WHAT TO WORK ON
The records appear below. Report how many of their lines contain the word "forms", giving the number alone.

====== EXERCISE MATERIAL ======

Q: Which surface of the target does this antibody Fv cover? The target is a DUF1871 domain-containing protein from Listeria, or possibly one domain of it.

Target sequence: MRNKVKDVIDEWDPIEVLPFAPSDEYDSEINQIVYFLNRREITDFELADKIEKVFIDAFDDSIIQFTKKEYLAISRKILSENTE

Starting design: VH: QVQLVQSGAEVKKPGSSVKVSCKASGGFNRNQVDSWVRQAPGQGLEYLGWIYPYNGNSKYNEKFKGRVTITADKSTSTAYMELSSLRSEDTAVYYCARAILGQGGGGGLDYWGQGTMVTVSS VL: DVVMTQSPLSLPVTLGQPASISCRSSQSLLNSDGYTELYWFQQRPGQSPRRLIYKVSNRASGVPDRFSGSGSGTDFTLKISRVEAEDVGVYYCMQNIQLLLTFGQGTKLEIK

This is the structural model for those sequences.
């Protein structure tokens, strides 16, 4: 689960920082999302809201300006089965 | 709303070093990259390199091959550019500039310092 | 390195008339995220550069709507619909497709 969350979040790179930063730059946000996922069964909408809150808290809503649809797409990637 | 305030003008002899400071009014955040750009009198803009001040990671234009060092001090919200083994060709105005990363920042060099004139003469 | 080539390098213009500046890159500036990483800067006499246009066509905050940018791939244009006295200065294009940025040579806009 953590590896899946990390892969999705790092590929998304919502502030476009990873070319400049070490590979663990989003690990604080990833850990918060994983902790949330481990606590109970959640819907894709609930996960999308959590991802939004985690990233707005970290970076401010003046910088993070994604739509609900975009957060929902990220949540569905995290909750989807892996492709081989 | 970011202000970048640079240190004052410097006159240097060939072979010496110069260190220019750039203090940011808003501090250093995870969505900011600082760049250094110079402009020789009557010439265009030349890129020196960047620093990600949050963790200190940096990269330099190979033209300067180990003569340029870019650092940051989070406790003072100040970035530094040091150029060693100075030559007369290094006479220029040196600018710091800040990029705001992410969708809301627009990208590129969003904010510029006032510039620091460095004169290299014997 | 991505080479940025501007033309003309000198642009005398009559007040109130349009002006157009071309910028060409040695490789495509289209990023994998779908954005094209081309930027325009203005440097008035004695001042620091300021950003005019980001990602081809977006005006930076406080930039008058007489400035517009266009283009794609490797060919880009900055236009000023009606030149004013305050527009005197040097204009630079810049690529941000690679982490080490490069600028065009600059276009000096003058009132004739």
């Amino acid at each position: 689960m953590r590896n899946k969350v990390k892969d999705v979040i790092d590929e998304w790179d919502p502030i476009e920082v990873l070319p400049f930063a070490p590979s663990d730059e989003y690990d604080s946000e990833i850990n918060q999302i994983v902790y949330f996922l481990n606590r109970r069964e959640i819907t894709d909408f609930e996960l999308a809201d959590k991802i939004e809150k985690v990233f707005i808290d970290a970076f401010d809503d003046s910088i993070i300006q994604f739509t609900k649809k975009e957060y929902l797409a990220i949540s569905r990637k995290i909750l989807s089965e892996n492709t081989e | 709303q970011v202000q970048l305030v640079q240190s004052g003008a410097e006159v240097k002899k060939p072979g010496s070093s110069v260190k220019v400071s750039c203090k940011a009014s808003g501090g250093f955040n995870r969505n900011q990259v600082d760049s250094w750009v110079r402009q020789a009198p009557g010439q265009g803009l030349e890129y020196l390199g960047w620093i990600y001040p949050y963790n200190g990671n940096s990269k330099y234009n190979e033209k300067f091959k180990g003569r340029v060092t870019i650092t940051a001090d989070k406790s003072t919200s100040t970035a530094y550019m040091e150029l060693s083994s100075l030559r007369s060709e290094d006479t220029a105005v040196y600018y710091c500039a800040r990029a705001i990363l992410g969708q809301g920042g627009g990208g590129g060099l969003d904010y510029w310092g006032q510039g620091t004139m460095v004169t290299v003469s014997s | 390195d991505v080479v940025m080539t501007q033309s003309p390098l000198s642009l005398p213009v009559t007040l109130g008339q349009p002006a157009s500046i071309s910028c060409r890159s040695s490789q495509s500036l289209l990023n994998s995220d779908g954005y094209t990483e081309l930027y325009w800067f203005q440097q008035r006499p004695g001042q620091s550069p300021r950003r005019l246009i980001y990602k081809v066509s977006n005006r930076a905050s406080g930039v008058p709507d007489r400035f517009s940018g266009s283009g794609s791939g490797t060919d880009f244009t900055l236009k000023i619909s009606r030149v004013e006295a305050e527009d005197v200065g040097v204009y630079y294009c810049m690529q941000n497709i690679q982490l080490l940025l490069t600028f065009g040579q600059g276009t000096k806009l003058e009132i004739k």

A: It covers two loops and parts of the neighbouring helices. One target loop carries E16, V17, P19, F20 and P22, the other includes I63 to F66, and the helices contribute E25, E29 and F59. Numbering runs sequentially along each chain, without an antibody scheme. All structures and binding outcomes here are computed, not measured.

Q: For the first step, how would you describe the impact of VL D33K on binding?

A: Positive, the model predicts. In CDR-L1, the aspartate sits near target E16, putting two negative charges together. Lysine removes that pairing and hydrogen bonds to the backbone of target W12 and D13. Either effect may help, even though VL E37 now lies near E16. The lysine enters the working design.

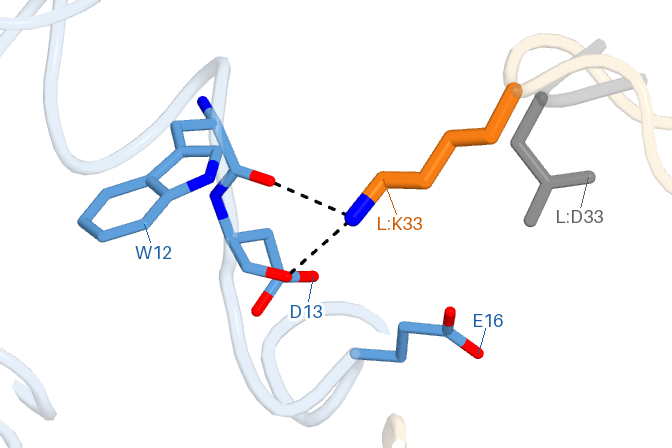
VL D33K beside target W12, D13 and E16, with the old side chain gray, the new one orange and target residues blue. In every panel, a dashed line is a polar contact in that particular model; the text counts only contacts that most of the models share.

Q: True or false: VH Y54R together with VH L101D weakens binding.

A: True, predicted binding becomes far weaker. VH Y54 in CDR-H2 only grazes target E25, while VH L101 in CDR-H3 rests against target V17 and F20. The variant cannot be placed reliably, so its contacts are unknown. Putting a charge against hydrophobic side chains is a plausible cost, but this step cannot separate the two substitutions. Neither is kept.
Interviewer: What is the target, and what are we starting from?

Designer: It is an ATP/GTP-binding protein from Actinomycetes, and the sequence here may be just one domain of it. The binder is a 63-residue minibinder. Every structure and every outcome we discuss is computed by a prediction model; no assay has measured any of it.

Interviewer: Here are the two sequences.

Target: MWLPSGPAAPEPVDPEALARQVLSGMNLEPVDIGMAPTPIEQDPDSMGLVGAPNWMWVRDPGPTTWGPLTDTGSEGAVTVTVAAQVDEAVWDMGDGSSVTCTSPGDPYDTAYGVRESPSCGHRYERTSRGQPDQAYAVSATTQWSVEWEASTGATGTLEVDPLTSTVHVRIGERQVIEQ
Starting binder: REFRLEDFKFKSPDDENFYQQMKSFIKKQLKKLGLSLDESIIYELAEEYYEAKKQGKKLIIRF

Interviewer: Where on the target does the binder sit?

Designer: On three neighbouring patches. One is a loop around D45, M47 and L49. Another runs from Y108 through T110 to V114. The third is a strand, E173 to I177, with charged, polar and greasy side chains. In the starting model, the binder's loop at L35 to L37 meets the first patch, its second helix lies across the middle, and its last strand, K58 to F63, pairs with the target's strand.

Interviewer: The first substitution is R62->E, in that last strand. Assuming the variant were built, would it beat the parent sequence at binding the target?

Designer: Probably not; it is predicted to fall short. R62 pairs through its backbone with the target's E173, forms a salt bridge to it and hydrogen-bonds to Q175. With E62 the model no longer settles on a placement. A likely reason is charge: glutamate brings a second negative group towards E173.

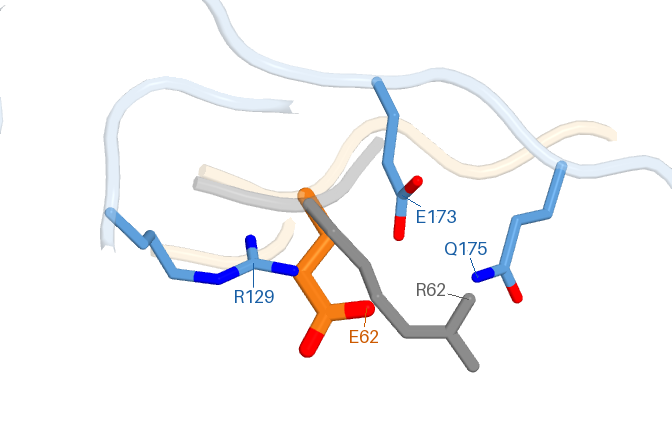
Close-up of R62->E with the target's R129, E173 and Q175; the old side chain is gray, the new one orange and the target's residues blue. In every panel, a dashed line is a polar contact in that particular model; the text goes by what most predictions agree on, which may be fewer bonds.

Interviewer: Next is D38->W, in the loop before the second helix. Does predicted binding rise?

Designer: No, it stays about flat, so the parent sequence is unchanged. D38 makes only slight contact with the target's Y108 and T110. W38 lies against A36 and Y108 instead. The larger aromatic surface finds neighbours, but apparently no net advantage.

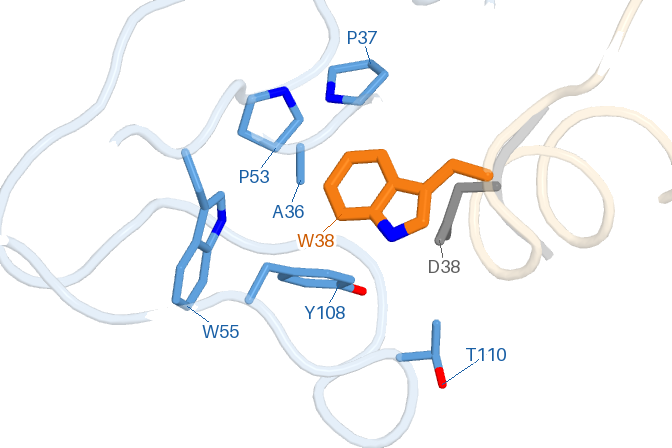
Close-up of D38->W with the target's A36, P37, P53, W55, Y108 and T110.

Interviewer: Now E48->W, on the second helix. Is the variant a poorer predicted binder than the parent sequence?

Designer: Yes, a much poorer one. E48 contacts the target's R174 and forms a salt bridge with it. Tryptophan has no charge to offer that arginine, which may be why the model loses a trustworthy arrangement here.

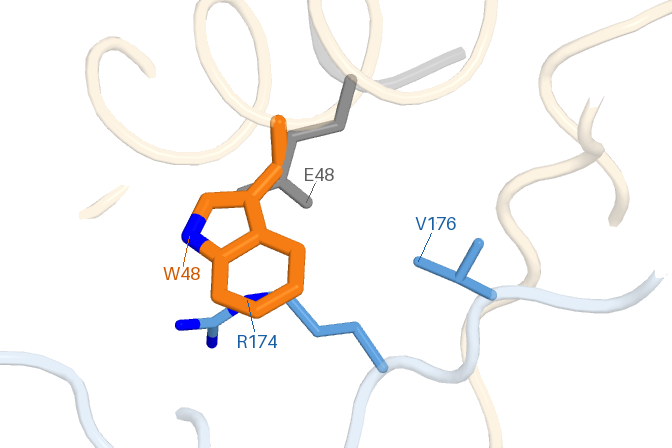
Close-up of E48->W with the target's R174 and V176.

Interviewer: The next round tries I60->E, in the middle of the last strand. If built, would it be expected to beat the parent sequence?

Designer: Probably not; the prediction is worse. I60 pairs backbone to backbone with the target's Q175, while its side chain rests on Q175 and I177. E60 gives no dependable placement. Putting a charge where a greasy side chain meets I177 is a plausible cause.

======

ANSWER BOX
2